> Exercise objective
Go through the entries below and report how many lines contain the string "helix". Nothing but the number is wanted.

> Task data
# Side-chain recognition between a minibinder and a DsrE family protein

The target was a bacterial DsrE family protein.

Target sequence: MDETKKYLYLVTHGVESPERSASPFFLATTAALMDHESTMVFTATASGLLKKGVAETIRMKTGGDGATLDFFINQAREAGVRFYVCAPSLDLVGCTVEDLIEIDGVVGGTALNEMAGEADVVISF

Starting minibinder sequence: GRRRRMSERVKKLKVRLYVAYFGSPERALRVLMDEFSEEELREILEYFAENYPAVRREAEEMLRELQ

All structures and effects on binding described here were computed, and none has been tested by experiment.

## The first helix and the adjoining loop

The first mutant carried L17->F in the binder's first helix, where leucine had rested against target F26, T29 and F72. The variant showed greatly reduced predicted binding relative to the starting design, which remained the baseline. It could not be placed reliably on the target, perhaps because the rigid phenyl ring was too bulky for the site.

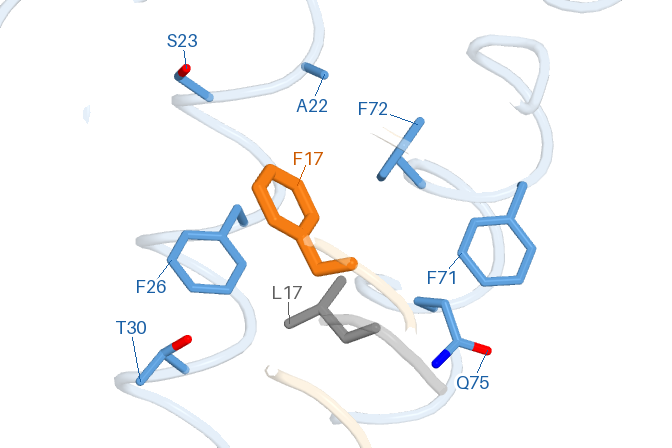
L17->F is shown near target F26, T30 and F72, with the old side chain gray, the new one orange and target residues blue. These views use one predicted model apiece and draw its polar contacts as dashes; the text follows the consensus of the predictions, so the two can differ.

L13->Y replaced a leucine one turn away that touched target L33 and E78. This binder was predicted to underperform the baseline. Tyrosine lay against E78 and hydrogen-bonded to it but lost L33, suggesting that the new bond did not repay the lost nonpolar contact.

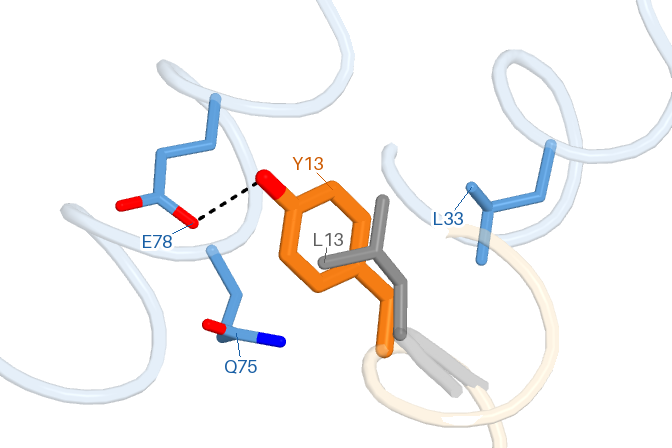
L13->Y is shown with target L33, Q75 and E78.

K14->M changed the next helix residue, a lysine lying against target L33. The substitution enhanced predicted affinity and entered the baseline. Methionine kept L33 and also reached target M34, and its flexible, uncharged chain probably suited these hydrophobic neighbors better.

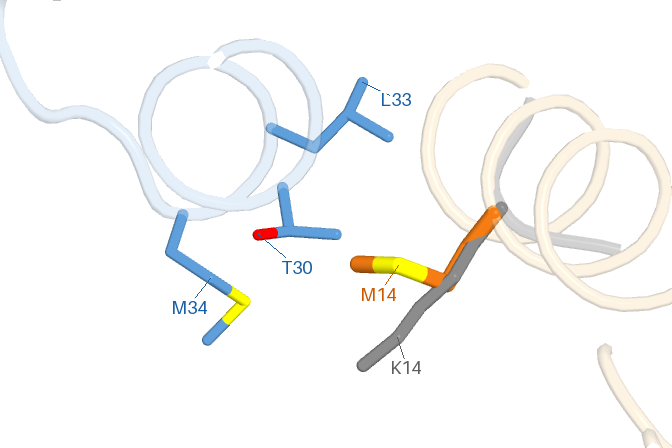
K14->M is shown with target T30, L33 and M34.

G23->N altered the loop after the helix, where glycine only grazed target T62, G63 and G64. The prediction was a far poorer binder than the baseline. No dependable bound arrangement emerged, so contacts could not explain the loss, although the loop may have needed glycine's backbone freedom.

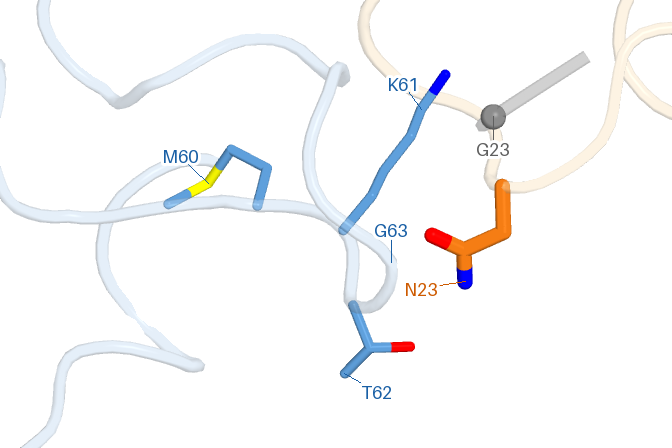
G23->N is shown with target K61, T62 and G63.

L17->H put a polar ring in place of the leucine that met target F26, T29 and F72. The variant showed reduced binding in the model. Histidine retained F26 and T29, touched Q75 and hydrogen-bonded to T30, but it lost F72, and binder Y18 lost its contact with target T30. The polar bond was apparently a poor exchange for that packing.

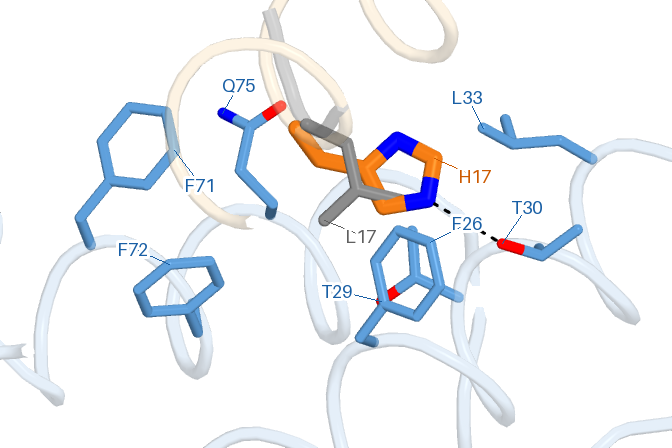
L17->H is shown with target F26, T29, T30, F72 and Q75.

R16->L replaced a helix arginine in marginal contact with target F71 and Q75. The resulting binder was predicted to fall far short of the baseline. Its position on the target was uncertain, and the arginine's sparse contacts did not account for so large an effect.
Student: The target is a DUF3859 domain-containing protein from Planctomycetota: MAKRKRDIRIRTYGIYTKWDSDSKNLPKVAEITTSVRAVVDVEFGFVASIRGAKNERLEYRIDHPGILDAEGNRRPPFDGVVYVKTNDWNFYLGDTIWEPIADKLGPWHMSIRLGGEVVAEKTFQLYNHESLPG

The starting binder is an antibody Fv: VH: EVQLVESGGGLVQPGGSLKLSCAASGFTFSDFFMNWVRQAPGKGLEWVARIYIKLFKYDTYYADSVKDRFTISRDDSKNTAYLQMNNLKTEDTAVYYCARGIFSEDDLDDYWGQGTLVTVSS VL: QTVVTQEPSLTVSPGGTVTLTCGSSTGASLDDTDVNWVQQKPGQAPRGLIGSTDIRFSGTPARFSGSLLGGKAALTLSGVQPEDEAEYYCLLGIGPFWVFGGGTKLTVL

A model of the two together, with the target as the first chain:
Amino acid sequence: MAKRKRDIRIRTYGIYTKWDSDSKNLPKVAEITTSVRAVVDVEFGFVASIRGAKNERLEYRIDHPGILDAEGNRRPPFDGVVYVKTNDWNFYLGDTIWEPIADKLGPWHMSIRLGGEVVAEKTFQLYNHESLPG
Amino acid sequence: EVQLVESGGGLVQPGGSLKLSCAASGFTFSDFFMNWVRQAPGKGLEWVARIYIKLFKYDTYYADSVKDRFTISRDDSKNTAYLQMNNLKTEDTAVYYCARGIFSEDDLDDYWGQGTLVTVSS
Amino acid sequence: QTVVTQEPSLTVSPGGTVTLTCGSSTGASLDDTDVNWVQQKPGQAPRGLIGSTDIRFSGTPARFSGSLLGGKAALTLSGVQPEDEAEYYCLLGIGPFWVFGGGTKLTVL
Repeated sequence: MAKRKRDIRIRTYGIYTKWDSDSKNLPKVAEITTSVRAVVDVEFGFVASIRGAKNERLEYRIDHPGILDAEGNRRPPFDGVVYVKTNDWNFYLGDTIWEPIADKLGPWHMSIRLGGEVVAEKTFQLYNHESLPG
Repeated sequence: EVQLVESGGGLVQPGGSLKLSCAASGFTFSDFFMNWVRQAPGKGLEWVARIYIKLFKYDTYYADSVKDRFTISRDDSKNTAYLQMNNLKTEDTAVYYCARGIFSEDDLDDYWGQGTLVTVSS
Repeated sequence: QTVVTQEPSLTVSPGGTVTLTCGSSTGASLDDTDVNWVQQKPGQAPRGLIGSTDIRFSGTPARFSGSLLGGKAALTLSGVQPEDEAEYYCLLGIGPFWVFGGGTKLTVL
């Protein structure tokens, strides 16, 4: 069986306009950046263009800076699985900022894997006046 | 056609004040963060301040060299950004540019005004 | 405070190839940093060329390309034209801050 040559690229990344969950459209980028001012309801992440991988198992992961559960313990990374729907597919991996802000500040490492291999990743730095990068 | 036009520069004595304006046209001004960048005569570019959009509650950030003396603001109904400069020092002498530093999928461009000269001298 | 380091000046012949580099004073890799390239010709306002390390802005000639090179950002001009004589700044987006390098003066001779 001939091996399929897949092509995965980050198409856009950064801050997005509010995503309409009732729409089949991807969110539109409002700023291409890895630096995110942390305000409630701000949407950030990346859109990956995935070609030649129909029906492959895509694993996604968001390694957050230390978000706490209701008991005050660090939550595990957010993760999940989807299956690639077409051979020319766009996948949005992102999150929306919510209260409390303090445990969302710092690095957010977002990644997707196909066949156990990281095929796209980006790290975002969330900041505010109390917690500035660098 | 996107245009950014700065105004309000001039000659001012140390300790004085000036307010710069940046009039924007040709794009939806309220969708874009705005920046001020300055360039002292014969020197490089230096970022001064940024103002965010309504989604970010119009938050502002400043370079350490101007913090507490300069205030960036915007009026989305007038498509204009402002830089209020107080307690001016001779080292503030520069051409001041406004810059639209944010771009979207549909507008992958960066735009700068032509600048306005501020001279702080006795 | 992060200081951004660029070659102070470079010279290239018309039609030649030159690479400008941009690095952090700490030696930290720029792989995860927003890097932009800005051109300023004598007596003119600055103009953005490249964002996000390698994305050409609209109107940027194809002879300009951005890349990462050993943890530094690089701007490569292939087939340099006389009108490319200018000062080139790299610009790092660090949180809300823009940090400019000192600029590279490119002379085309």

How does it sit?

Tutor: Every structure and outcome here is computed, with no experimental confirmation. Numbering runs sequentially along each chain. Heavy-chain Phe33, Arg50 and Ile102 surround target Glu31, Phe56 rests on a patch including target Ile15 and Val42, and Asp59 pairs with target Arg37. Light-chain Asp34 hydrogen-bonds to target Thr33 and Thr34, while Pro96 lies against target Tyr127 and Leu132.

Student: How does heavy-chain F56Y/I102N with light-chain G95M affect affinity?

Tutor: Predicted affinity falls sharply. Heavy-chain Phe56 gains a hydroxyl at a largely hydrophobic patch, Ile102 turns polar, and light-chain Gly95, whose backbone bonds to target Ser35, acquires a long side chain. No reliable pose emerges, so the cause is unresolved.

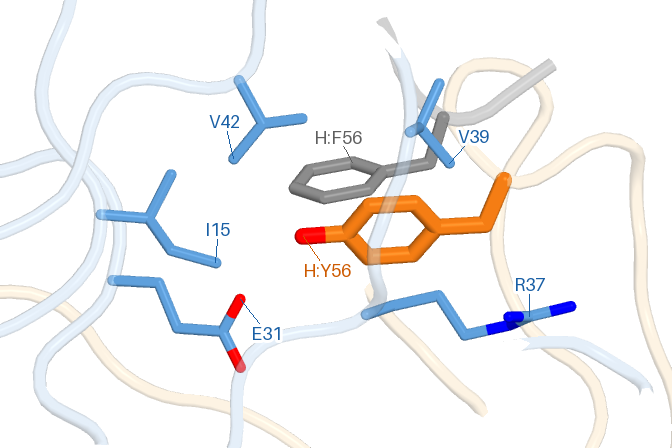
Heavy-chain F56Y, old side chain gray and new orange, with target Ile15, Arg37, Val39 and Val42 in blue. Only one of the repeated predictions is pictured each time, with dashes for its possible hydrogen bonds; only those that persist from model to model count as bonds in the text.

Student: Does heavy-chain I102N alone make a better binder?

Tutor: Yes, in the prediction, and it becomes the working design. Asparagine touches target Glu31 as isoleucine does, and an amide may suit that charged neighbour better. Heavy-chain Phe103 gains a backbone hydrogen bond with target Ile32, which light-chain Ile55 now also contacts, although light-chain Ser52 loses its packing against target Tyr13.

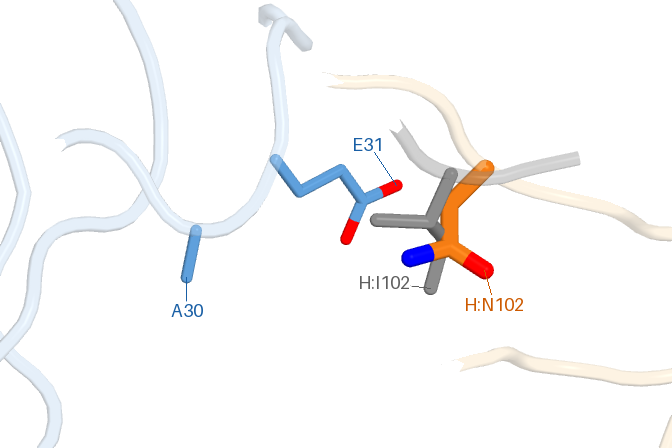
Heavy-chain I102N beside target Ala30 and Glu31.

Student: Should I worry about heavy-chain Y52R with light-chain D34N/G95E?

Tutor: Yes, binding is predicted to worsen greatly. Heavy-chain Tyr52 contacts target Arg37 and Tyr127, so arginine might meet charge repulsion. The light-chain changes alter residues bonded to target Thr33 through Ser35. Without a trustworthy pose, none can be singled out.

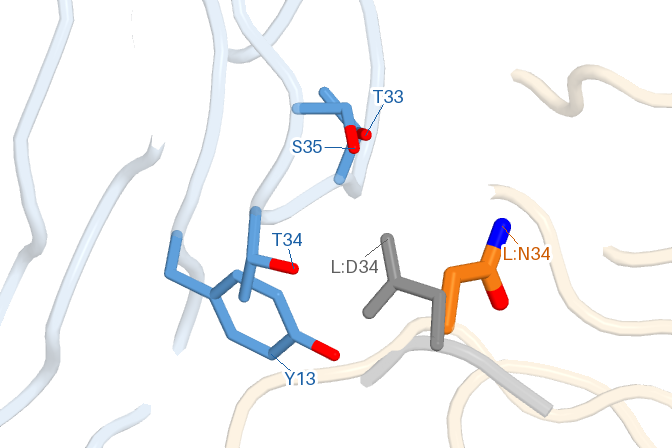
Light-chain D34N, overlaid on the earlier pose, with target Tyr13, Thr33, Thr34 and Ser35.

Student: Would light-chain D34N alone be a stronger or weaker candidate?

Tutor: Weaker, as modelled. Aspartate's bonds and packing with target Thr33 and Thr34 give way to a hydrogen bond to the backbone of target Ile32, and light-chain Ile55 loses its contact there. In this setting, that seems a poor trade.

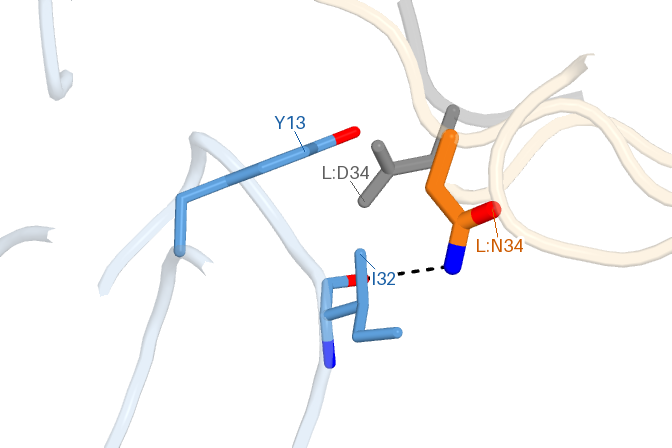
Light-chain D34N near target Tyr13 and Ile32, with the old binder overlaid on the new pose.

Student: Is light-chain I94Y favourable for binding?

> Answer for the task
5